Extracted data ->
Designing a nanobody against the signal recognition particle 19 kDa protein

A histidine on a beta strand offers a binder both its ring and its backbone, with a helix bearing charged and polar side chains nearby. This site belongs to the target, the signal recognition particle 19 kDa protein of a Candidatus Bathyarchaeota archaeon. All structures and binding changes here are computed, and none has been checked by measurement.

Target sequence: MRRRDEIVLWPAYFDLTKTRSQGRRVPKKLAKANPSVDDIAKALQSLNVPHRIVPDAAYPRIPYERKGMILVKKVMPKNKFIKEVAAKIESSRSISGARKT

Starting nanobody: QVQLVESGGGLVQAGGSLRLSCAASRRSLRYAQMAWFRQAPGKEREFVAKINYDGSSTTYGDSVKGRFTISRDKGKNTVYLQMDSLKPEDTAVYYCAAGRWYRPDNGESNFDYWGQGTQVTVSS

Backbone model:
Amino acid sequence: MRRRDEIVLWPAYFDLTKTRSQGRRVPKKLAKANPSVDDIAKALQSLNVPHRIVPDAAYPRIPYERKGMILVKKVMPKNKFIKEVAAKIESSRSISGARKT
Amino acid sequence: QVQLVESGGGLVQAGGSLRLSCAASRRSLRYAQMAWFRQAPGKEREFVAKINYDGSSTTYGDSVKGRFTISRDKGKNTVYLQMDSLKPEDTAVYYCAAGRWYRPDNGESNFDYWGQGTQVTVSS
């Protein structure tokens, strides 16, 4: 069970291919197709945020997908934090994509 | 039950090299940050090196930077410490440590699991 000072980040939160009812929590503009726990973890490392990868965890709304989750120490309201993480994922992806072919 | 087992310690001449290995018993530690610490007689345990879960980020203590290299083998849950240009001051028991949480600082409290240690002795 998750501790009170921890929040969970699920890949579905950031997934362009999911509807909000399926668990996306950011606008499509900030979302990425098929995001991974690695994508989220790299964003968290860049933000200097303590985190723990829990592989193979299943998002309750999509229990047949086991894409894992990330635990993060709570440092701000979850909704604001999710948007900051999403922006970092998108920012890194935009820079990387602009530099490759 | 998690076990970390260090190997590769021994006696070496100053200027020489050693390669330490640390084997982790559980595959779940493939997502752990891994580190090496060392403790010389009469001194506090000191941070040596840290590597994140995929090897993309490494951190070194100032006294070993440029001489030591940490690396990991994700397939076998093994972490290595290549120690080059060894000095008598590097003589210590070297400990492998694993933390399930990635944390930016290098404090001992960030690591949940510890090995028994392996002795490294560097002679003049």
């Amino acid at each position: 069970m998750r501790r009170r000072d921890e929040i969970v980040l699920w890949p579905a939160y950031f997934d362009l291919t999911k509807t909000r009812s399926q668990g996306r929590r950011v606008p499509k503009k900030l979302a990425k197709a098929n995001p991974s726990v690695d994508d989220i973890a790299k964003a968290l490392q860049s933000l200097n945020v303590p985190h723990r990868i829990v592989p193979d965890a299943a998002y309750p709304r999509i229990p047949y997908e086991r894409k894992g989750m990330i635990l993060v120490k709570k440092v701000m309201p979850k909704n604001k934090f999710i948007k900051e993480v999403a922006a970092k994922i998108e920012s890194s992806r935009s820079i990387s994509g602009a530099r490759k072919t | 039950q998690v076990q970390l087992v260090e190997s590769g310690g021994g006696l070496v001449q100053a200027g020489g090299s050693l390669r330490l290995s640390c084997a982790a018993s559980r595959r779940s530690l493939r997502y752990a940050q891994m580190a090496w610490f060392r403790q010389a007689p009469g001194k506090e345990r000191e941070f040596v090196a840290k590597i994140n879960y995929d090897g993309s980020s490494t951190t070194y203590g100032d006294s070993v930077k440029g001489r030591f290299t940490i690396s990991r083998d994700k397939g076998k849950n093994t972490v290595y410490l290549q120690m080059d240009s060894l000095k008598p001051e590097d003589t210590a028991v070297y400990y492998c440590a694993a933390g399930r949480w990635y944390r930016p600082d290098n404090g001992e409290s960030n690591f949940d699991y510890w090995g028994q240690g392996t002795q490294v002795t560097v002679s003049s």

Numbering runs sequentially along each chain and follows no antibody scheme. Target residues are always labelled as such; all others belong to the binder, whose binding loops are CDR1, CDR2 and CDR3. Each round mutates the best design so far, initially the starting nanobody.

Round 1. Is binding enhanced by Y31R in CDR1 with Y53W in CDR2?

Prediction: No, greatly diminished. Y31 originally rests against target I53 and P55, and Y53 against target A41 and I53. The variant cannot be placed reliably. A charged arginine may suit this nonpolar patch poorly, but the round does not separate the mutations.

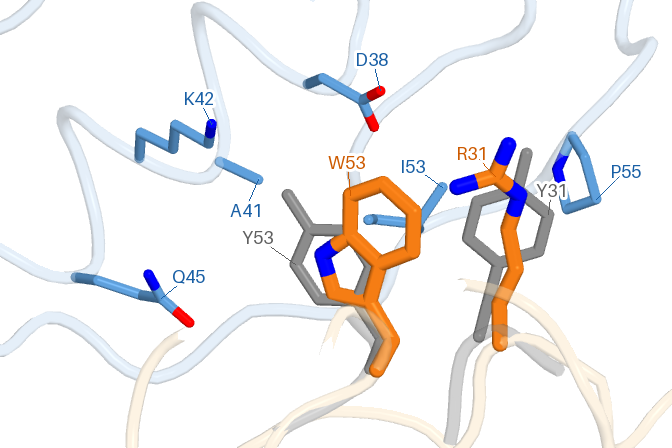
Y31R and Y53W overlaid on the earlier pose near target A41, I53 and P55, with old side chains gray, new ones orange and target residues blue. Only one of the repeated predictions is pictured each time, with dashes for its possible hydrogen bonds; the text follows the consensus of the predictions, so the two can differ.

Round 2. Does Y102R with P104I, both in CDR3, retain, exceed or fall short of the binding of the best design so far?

About this exercise -> When the word "binder" appears in a line of the listing, copy that line.

Your solution ->
A histidine on a beta strand offers a binder both its ring and its backbone, with a helix bearing charged and polar side chains nearby. This site belongs to the target, the signal recognition particle 19 kDa protein of a Candidatus Bathyarchaeota archaeon. All structures and binding changes here are computed, and none has been checked by measurement.
Numbering runs sequentially along each chain and follows no antibody scheme. Target residues are always labelled as such; all others belong to the binder, whose binding loops are CDR1, CDR2 and CDR3. Each round mutates the best design so far, initially the starting nanobody.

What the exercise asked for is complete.